1. Poincare duality : This is an important concept that explains the structure of the homology and cohomology groups of manifolds. It says that for an n-dimensional oriented, closed manifolds the k-th cohomology group is isomorphic to the (n − k)-th homology group, for all integers k.
   
2. Cohomology with local coeffecients : It is a cohomology theory which allows coefficients to vary from point to point in a topological space.
   
3. Fiber bundles : An important topological space that is locally a product, but globally may have a different structure.
   
4. Spectral sequences (Leary-Serre and Mayer-Vietoris) : A means of computing (co)homology groups by taking successive approximations. We will learn about the Serre spectral sequence which appears in the context of fiber bundles. We will also learn about the Mayer-Vietoris spectral sequence which is used to compute the cohomology of a space expressed as a union of its subspaces.
   

Homework

1. Feel free to work together, but you should submit your own work.
2. Your questions/comments/suggestions are most welcome. I will also be fairly generous with the hints. However, do not expect any kind of help, including extensions, on the day a homework is due.
3. Please turn in a neat stapled stack of papers. Refrain from using blank / printing paper. Use ruled paper.
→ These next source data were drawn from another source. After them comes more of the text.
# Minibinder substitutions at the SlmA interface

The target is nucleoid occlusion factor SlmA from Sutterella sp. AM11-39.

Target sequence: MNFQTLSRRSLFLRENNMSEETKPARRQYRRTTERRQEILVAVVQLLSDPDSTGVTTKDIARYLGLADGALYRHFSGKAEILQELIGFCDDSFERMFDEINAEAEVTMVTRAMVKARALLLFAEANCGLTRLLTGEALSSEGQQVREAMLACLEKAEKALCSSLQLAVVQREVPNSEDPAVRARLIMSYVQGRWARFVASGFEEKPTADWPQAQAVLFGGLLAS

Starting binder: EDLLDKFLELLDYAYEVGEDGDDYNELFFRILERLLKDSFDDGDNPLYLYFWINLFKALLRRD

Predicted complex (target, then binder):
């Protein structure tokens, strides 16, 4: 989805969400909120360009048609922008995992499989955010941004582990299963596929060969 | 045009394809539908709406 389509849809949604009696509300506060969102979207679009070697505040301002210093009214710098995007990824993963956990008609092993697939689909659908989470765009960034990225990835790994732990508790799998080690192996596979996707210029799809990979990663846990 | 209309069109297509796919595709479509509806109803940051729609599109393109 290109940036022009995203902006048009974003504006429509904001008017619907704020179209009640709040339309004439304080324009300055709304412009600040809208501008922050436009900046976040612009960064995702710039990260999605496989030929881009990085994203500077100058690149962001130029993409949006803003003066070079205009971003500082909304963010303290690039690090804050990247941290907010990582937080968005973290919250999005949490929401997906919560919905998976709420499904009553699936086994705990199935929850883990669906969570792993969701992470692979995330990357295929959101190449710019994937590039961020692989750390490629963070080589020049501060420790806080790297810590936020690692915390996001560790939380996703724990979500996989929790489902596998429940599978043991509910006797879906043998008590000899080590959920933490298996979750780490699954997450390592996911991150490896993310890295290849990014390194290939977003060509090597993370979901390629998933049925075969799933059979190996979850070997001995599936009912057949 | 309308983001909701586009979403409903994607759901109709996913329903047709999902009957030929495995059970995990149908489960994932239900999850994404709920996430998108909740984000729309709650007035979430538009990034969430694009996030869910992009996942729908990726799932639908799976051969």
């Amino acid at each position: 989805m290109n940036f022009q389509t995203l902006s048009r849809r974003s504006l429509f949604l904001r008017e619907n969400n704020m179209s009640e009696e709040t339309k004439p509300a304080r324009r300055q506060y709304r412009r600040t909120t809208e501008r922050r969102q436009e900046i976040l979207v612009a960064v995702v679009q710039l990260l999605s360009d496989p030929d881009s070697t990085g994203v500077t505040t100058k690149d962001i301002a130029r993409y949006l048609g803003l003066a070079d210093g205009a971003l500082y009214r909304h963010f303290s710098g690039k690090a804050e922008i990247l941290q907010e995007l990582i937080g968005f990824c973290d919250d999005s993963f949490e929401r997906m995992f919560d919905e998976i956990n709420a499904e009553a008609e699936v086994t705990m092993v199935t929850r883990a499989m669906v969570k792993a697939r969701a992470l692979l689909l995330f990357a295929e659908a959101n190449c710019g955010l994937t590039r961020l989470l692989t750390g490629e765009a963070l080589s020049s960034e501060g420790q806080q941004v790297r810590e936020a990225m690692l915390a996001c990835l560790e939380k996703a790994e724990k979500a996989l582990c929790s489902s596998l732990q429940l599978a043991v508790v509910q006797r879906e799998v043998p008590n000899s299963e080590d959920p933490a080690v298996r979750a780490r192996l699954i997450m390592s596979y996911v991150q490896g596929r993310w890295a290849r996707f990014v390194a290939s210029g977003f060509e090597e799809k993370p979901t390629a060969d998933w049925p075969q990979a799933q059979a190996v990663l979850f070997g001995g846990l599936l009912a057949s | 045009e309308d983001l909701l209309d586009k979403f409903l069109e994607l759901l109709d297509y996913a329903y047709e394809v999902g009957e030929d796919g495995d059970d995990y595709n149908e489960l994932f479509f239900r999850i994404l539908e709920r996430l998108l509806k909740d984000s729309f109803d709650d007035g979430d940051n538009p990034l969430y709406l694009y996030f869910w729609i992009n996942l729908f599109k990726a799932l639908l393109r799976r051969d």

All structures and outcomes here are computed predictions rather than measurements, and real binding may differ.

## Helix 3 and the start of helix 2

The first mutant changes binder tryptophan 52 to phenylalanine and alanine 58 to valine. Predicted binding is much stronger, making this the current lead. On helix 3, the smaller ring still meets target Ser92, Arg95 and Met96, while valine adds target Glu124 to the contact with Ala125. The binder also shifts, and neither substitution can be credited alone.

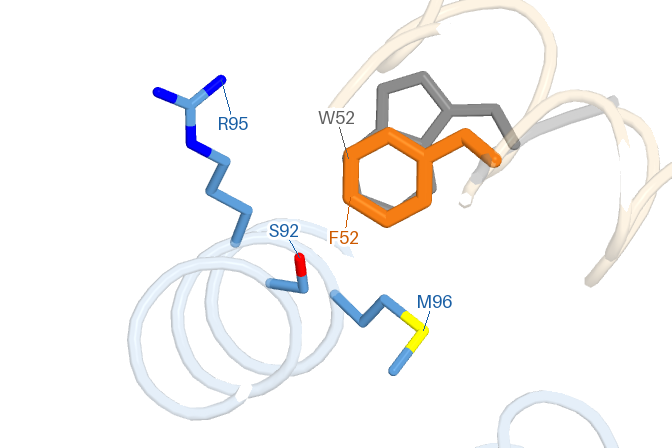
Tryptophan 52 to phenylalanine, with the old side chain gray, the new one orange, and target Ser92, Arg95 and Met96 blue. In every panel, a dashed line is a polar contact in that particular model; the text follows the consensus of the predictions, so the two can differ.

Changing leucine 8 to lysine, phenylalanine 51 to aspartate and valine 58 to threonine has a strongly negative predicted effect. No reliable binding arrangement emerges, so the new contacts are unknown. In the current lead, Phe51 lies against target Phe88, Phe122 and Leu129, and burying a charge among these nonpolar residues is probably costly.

4. Your final finished version should be as polished as you can make it. This probably means that you cannot submit sketchy solutions or sloppily written first versions. Please expect to do a fair amount of rewriting. Do not hand in work with parts crossed out; either use a pencil and erase or rewrite.
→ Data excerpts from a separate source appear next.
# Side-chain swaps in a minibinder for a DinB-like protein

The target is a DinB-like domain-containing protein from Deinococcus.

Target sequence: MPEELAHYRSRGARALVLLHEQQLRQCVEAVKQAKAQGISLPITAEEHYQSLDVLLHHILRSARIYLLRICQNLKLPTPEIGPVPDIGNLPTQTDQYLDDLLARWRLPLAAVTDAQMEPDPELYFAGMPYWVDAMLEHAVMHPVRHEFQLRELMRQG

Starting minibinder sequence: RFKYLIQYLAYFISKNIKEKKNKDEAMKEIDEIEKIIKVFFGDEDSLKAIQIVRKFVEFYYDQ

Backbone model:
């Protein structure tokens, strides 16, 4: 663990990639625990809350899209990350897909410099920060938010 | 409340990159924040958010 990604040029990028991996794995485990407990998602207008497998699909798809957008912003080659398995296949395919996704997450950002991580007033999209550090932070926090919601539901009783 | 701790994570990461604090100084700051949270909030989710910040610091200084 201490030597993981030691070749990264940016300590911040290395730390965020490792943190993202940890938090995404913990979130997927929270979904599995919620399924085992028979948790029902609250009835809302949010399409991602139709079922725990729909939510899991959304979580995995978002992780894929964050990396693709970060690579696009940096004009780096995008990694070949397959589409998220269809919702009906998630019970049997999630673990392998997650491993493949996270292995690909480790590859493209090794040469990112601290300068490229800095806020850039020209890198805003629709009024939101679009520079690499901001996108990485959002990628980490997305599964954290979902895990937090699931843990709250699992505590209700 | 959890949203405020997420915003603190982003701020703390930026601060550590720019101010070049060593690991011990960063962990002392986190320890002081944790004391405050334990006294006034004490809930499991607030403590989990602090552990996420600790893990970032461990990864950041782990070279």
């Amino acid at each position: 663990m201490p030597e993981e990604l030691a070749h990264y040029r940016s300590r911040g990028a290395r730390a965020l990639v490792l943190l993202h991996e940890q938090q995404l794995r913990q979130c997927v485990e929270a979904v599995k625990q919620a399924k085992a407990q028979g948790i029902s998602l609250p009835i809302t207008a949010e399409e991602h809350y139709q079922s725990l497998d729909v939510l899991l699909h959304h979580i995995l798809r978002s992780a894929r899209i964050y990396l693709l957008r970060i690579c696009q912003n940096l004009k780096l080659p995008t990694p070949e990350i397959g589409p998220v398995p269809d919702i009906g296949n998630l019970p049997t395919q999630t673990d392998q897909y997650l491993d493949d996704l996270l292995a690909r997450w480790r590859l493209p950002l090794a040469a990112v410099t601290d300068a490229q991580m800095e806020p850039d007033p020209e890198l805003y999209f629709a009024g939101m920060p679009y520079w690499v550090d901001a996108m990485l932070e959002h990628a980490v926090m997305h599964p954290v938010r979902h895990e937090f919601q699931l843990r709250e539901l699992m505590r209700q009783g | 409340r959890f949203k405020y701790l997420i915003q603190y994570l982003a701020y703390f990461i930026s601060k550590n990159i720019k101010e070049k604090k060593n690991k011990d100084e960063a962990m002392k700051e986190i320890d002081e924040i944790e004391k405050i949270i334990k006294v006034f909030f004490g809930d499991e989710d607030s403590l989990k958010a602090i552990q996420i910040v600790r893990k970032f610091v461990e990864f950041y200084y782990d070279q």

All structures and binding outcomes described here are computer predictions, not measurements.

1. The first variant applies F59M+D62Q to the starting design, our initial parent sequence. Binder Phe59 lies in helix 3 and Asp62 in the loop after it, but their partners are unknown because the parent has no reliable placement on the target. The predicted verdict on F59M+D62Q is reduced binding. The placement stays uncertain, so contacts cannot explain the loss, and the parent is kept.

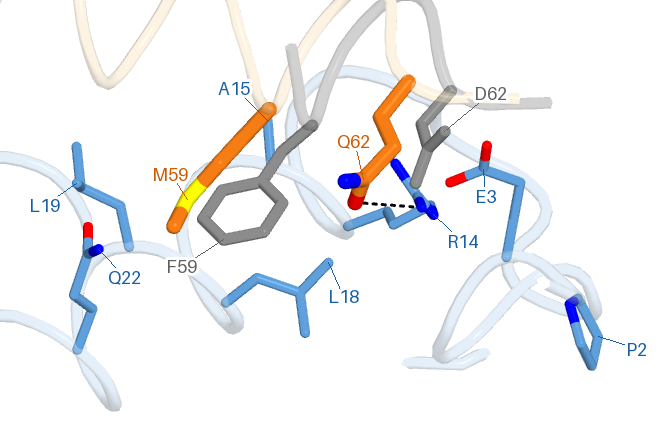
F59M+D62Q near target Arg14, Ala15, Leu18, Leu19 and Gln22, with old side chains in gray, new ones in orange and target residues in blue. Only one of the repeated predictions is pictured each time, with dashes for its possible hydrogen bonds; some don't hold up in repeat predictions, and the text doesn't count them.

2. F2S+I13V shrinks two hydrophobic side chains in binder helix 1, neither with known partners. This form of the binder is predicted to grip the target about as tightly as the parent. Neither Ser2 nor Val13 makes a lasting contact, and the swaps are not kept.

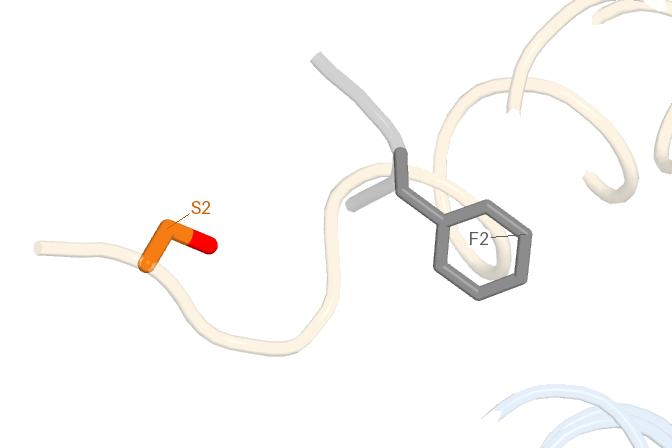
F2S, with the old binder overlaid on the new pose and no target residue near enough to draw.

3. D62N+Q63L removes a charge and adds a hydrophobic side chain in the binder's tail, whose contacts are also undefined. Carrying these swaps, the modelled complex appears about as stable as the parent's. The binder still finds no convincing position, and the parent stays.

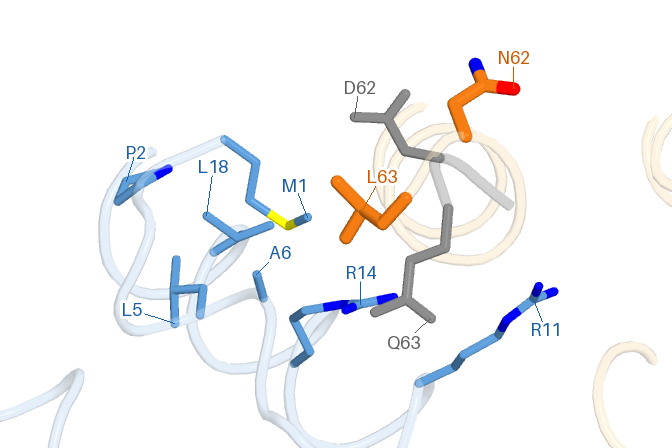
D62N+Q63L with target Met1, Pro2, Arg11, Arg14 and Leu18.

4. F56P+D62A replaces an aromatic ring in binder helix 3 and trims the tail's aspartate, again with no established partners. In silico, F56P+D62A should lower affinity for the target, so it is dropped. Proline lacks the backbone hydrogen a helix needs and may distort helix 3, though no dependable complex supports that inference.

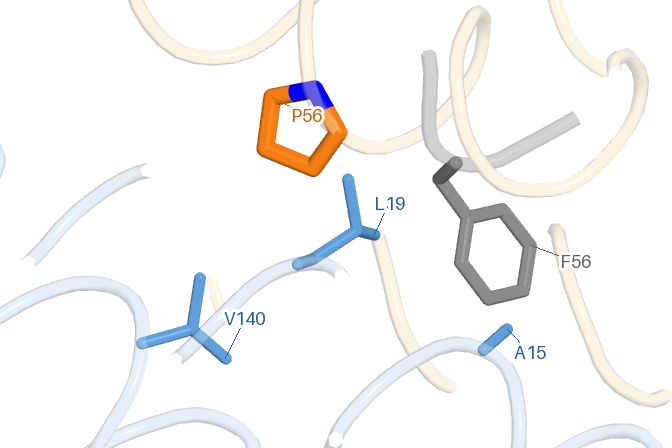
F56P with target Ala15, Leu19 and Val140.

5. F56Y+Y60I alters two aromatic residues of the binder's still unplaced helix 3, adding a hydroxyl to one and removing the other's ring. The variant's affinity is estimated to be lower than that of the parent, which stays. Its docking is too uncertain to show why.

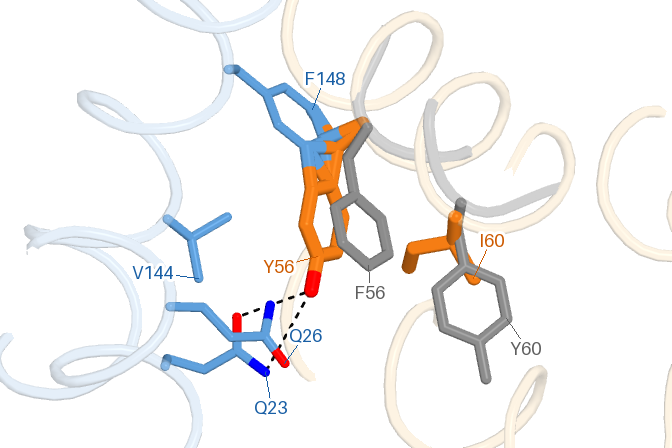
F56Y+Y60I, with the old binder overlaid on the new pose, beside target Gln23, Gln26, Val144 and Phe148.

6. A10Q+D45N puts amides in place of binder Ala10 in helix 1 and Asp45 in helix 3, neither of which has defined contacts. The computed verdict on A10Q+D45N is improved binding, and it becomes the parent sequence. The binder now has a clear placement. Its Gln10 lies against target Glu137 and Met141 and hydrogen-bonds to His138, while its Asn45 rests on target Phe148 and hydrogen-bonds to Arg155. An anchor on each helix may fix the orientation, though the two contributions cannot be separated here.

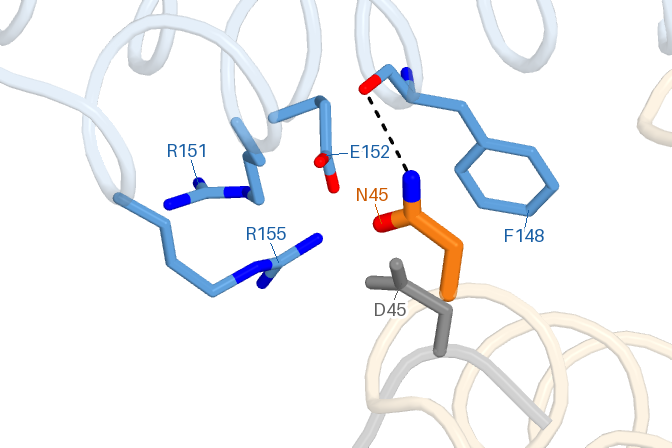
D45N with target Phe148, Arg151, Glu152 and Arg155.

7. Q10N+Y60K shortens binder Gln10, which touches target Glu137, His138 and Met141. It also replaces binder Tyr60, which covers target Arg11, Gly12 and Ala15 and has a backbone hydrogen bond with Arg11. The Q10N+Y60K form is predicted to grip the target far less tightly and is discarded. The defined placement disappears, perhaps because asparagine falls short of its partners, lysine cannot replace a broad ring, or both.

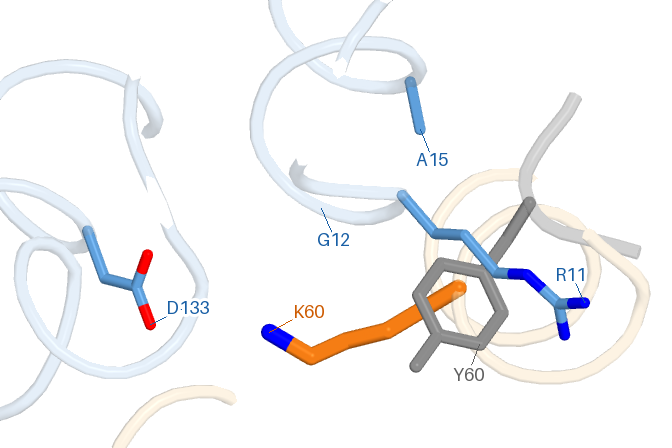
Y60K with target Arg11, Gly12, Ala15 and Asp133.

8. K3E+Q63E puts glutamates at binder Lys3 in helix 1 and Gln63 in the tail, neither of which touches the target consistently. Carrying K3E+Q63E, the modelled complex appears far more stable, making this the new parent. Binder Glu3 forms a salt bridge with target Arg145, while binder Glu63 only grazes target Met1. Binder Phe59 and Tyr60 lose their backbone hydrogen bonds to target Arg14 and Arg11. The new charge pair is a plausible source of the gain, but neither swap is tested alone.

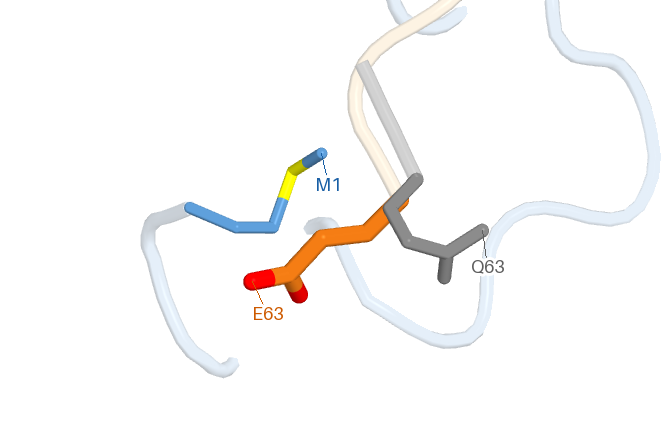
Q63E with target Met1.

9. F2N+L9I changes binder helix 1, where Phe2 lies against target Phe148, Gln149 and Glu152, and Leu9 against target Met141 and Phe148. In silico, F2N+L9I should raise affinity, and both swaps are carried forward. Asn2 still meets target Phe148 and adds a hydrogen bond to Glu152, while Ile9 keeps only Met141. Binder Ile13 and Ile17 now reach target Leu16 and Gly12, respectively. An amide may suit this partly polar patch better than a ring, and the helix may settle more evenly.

5. Please write complete sentences that form paragraphs and so forth. It might be a good idea to use short simple sentences; avoid long complicated sentences.
6. Do use commonly accepted notation (e.g., for functions, sets, etc.) and never invent new notation when there is already some available.
7. Make sure you provide a statement clearly indicating precisely what it is that you are about to prove. You can, if you want, label your statement as a Theorem or Claim or whatever. Write the word Proof, and then give your proof.
8. Throughout your writing, constantly tell the reader (i.e. me, :-)) exactly what it is that you are about to demonstrate. Be sure to indicate the end of your proof.
9. Your answers should combine “logic”, your hypotheses, and possibly other mathematical facts (e.g., theorems that we have proved in class) into an argument that establishes the asserted conclusion.
10. Please be extra careful about the order in which you use your quantifiers.
11. In your arguments you can make free use of anything that we have proven in class, and of course all logic rules and basic axioms and definitions. Anything else that you use should be proved.